Appraiser conflict of interest is becoming a bigger issue too. “If your CPA partners have been receiving big audit fees for years, it won’t look great to the judge if you’re the appraiser,” Davidson says.
“We used to learn this by doing,” commented Espen Robak (Pluris). “But now we’re in a different environment influenced by Daubert and Kumho Tire.”
Better DLOM benchmarks are still elusive. Besides the obvious databases (FMV, Valuation Advisors, or Pluris for example) appraisers can focus on business agreements. “Buy-sell and corporate divorce provisions not created for estate tax purposes can offer a guideline for discounts,” said Robak. “But there still aren’t great benchmarks for discounts appropriate to some of the extreme terms that show up in these agreements.” The result, says Robak, is that these provisions offer less guidance that most lawyers or appraisers might wish.

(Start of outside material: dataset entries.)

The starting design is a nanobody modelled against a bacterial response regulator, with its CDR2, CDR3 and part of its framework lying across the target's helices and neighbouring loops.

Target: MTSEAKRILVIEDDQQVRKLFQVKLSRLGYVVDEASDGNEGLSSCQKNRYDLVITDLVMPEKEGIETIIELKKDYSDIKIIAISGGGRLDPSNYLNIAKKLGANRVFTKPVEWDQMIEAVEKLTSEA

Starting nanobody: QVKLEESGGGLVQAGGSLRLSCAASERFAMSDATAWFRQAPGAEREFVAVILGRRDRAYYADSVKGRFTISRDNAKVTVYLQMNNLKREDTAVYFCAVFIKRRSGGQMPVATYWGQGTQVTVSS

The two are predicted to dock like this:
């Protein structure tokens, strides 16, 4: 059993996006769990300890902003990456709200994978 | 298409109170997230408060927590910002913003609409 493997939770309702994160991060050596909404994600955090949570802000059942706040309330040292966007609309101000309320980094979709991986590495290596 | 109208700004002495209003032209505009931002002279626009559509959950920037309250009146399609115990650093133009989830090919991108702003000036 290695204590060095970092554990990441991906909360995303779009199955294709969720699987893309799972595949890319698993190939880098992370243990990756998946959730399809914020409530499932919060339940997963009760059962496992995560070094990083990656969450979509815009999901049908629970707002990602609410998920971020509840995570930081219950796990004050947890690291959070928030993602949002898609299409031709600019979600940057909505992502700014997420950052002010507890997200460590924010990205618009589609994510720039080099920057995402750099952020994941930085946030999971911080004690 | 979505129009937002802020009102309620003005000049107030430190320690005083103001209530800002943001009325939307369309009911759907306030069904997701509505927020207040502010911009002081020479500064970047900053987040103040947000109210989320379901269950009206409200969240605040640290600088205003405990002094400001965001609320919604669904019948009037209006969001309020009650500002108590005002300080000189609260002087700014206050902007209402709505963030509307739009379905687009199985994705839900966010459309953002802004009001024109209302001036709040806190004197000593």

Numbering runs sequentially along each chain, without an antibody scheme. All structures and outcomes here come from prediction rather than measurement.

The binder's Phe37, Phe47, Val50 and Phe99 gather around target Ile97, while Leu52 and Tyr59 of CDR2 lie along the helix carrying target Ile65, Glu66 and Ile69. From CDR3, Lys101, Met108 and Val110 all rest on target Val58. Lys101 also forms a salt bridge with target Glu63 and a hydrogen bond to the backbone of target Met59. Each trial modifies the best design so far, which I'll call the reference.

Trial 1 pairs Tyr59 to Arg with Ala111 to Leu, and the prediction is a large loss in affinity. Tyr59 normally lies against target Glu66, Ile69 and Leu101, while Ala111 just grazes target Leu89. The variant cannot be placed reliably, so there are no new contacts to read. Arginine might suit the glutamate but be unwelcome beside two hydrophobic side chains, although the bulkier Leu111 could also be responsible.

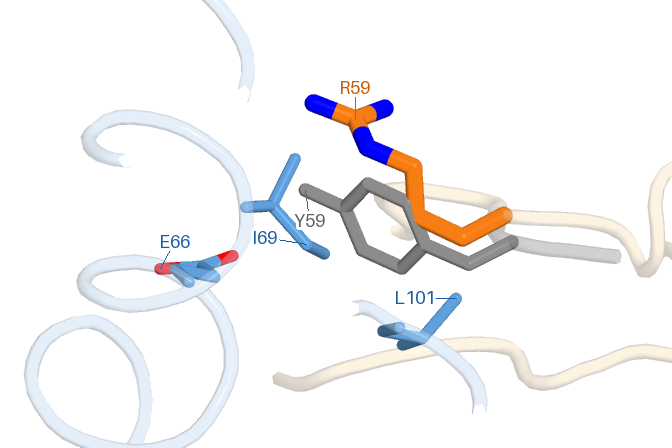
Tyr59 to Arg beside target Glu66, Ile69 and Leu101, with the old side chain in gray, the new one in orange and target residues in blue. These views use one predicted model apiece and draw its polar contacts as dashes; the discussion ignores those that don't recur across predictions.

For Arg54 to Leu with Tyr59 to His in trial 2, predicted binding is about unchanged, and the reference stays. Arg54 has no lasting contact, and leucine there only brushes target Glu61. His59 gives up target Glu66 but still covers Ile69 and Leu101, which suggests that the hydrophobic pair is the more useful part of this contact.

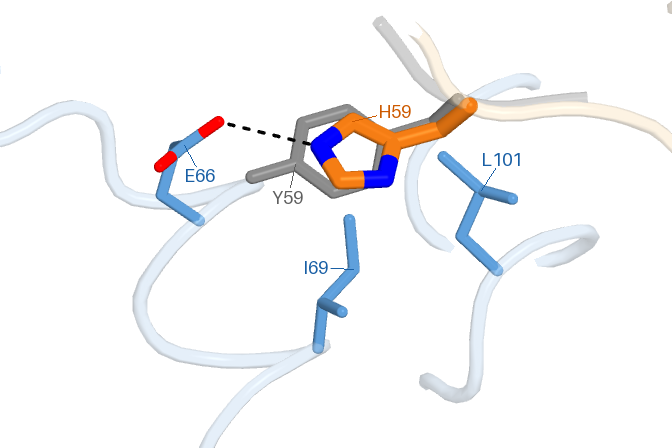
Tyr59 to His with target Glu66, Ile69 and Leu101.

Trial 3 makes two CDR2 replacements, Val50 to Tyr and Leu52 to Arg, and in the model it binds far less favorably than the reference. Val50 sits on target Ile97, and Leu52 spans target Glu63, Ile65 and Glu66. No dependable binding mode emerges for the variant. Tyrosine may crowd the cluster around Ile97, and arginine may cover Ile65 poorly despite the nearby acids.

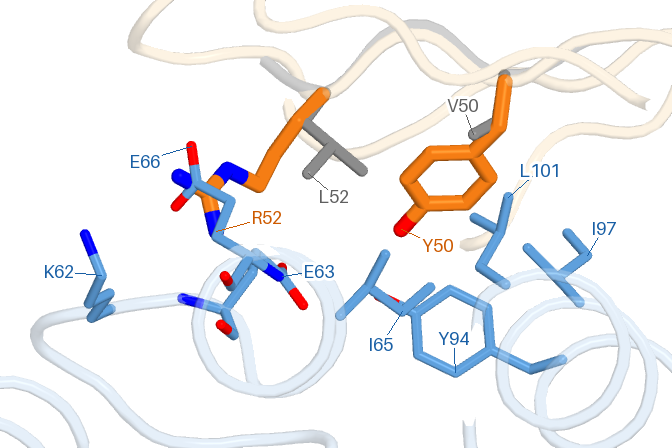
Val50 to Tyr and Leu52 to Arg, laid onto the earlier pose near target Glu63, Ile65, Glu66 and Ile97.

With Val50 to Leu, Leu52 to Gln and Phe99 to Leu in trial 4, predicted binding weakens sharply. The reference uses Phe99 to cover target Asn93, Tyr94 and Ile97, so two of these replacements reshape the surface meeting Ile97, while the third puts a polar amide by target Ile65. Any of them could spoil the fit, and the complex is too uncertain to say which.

Phil Schwab (FMV Opinions) offers one exception; when the agreements in place delimits the terms of control and influence—“who can remove a partner, who can vote in certain circumstances, that kind of thing,” he says. These can be more helpful than a standard general partner agreement. “You need to be familiar with the agreements and the rights and restrictions granted in every case, “ he agreed.
Sid Luckenbach (WTAS) points out that the various studies help but “none of them can be blindly applied. You need to get behind the numbers to make sure you’re dealing with comparables,” whether you’re using restricted stock, pre-IPO studies, undivided interests, or other data source.